Usługi takie jak te oferowane w ramach usługi Crowds on Demand są na ogół szczegółowo zaplanowane i opracowane tak, aby fachowo manipulować opinią publiczną – niezdarny sposób zorganizowania kampanii antykatarskiej jest raczej wyjątkiem niż regułą. Aktorzy są poinstruował „być entuzjastycznym, ale nie tak gorliwym, aby ryzykować aresztowanie” i przyjść uzbrojony w plakaty i starannie dopracowane hasła, aby skandować. Pseudoprotestujący są związani żelaznymi umowami o zachowaniu poufności i często płacą pod stołem, tak że nie ma żadnych zapisów o związku.

 

Częścią podstępności tych kampanii „wynajmowania tłumu” jest to, że stanowią one pożywkę dla zarzutów – niezależnie od tego, jak absurdalnych i jak dokładnie obalonych – że inne protesty również są oszustwami, w których biorą udział opłacani aktywiści.

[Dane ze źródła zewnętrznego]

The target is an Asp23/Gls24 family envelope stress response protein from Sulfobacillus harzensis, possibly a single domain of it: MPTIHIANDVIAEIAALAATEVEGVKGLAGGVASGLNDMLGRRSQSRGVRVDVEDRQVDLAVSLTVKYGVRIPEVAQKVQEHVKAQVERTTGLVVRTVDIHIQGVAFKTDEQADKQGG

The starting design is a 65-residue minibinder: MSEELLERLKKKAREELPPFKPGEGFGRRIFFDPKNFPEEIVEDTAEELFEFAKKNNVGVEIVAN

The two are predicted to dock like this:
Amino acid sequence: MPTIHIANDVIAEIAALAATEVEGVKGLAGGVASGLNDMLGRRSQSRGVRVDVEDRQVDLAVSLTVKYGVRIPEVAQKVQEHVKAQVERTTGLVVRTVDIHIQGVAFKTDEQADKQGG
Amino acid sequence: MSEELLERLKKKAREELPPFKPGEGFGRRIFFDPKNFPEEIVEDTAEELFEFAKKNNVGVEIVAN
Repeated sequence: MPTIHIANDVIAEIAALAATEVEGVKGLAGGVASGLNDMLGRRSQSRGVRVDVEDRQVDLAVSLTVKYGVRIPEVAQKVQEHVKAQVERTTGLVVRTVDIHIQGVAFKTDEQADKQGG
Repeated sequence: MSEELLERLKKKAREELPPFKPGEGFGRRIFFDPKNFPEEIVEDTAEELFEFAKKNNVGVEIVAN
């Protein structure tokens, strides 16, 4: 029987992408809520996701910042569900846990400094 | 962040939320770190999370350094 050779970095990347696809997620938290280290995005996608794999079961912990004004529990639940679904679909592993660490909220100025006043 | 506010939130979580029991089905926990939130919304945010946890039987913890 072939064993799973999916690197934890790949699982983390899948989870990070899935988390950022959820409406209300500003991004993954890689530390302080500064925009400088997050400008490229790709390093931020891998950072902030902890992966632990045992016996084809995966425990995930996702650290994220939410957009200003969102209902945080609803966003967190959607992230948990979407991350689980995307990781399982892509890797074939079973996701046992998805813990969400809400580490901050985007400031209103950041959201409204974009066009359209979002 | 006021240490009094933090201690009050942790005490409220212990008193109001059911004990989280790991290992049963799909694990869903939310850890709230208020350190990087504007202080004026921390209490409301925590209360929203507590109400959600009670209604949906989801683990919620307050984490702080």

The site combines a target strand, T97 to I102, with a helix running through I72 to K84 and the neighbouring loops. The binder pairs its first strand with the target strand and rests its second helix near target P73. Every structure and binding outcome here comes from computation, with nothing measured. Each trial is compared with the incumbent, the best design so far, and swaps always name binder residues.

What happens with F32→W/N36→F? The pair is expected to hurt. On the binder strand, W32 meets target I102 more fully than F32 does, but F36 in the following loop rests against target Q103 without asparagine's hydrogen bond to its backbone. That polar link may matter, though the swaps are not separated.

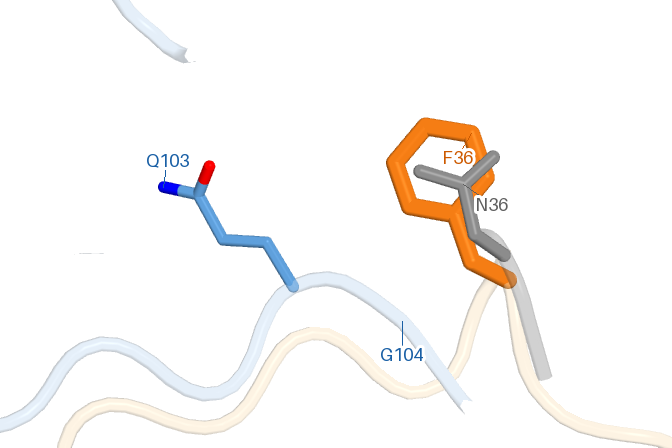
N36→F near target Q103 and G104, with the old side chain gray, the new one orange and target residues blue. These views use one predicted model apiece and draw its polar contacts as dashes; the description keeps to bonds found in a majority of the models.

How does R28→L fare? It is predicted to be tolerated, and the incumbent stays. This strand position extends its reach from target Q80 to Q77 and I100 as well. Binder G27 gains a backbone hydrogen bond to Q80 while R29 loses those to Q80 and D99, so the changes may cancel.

Rumuni, którzy bezlitośnie wyśmiewali się bezpodstawne twierdzenia w zeszłym roku polegające na wrzucaniu pieniędzy do ubranek swoich zwierząt lub robieniu psom plakatów z napisem „George Soros zapłacił mi, żebym tu był” będą dziś mniej zdecydowane w swoich przekonaniach.

Udostępnij ten artykuł:

EU Reporter publikuje artykuły z różnych źródeł zewnętrznych, które wyrażają szeroki zakres punktów widzenia. Stanowiska zajęte w tych artykułach niekoniecznie są stanowiskami EU Reporter.